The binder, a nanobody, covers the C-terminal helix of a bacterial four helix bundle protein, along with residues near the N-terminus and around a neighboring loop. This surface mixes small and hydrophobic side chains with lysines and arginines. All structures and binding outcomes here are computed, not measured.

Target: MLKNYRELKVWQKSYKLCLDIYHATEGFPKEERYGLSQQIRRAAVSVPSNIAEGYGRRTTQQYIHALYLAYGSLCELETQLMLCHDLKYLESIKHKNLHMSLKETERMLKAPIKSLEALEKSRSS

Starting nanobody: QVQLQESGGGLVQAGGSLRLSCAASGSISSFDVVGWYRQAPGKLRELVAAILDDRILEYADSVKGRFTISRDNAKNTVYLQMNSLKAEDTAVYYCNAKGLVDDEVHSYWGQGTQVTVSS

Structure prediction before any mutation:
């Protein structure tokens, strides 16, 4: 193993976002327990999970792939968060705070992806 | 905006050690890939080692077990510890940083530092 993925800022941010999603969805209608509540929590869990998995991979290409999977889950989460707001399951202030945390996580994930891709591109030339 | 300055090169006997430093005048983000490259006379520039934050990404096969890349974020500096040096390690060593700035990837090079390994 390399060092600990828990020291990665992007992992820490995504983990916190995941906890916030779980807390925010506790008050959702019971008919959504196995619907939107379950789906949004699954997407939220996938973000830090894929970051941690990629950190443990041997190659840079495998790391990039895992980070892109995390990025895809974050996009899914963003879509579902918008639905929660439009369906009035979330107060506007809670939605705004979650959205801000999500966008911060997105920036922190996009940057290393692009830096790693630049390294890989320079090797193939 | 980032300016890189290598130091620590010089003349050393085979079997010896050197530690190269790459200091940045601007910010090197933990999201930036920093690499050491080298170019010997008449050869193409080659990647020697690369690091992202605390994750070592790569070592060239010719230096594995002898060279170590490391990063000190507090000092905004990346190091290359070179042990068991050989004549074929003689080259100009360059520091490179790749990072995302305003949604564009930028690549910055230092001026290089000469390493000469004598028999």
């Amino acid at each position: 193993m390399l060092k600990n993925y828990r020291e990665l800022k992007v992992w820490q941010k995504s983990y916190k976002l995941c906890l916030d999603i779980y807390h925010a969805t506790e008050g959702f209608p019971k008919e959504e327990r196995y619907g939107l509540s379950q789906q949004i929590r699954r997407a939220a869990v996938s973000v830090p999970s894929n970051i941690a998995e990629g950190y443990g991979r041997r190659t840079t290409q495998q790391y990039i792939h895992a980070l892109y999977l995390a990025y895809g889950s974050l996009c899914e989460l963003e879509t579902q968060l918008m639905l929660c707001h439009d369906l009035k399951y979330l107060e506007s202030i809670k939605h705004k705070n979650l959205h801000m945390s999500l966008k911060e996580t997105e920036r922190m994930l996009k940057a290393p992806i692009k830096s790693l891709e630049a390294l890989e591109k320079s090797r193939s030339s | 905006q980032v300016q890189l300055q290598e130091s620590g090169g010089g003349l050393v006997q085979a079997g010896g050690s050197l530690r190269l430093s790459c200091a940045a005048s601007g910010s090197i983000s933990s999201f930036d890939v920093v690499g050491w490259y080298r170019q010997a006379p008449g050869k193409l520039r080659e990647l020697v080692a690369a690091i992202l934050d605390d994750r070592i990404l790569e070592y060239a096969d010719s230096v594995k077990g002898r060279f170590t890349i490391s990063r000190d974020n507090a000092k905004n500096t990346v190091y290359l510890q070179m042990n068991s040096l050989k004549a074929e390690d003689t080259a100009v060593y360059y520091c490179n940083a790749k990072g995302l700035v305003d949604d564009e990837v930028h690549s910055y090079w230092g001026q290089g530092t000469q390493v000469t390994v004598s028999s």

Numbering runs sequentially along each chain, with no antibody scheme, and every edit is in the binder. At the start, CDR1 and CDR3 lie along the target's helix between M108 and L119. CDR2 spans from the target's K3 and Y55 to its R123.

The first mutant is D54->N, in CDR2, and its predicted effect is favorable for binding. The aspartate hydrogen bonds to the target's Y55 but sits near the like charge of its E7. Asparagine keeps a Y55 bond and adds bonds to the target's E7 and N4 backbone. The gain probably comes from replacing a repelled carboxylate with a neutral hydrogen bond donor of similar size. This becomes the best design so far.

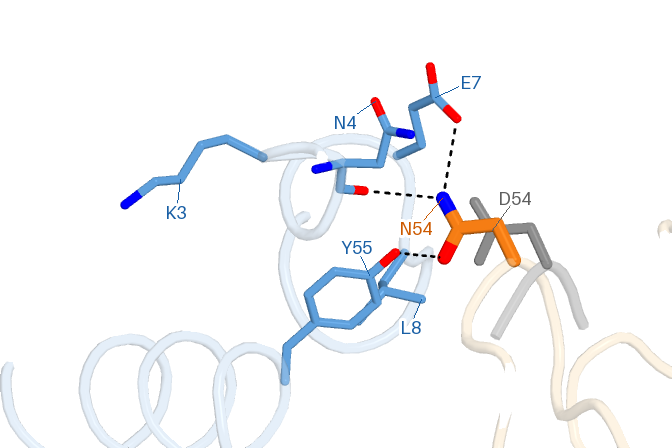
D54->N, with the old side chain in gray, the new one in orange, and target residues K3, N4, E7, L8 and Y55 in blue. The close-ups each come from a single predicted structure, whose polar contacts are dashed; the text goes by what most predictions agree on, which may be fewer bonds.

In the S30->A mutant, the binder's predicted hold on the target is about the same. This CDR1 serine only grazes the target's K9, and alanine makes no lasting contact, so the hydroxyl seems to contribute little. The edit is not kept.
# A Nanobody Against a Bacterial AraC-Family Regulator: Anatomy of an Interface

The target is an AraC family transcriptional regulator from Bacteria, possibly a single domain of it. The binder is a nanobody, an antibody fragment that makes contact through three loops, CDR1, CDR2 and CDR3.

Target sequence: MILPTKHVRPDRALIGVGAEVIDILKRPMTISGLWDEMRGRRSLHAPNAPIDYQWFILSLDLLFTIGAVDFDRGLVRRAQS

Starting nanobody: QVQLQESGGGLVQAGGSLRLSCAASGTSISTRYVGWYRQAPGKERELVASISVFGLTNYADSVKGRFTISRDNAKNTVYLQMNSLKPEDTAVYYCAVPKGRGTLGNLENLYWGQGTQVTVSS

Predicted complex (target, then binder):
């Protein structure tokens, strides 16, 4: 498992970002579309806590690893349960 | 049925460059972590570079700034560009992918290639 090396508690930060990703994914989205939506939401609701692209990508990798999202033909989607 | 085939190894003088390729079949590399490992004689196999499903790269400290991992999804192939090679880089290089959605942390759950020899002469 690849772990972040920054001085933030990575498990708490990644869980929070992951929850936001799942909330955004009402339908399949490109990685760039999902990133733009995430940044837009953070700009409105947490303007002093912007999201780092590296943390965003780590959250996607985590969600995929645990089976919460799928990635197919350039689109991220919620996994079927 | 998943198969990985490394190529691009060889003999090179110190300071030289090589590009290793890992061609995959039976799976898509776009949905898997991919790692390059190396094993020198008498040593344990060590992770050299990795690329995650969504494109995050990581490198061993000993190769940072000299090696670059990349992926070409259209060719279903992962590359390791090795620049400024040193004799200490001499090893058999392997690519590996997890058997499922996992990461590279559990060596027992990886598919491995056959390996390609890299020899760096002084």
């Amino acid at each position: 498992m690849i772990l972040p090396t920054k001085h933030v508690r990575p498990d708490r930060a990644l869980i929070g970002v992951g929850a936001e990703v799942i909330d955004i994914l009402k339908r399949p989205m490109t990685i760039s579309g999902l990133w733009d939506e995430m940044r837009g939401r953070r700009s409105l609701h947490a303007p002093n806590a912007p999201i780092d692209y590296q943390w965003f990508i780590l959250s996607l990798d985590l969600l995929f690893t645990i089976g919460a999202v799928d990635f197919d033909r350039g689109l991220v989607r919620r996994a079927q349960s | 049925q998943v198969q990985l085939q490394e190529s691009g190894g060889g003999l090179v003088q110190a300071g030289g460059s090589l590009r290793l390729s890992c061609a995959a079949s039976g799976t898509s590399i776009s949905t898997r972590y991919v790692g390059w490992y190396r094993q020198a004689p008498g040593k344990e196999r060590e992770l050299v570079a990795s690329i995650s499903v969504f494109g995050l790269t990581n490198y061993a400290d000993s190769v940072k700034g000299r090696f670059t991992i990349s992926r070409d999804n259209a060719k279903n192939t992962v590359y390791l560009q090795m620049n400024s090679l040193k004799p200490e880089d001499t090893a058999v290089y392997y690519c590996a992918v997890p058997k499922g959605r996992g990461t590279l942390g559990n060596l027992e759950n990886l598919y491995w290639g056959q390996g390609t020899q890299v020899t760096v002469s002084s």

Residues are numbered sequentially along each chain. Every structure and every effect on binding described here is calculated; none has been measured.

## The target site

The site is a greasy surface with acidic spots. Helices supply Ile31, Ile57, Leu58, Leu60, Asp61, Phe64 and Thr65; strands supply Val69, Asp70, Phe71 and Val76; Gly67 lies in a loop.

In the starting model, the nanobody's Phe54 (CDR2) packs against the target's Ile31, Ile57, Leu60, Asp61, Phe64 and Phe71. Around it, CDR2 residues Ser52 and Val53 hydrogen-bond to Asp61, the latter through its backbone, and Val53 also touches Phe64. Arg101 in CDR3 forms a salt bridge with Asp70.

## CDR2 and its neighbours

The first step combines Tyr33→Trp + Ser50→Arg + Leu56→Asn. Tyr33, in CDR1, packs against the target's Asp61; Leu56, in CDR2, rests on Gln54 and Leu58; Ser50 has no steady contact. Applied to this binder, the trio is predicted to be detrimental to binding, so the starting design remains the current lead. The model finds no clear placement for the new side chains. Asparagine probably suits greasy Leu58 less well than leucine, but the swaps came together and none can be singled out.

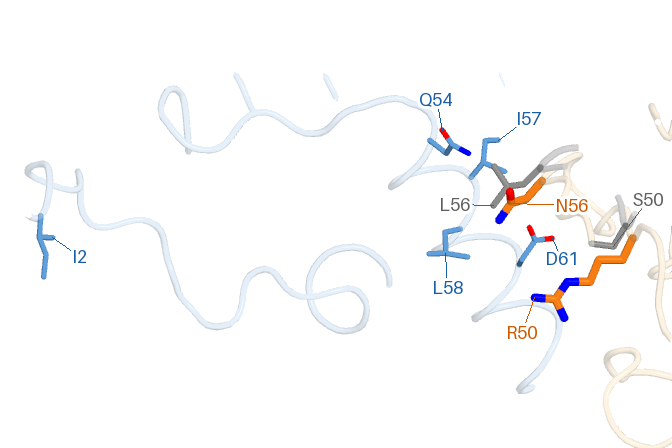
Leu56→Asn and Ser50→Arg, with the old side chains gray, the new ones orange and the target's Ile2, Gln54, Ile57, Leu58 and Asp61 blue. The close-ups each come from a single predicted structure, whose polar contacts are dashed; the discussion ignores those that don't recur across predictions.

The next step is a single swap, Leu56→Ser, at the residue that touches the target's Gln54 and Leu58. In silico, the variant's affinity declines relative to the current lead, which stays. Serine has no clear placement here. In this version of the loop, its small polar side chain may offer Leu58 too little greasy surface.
● ● ● ●
▶ What is required
Going through the lines above one by one, tally those with the word "AraC" and give only the total.

▶ Output of the task
2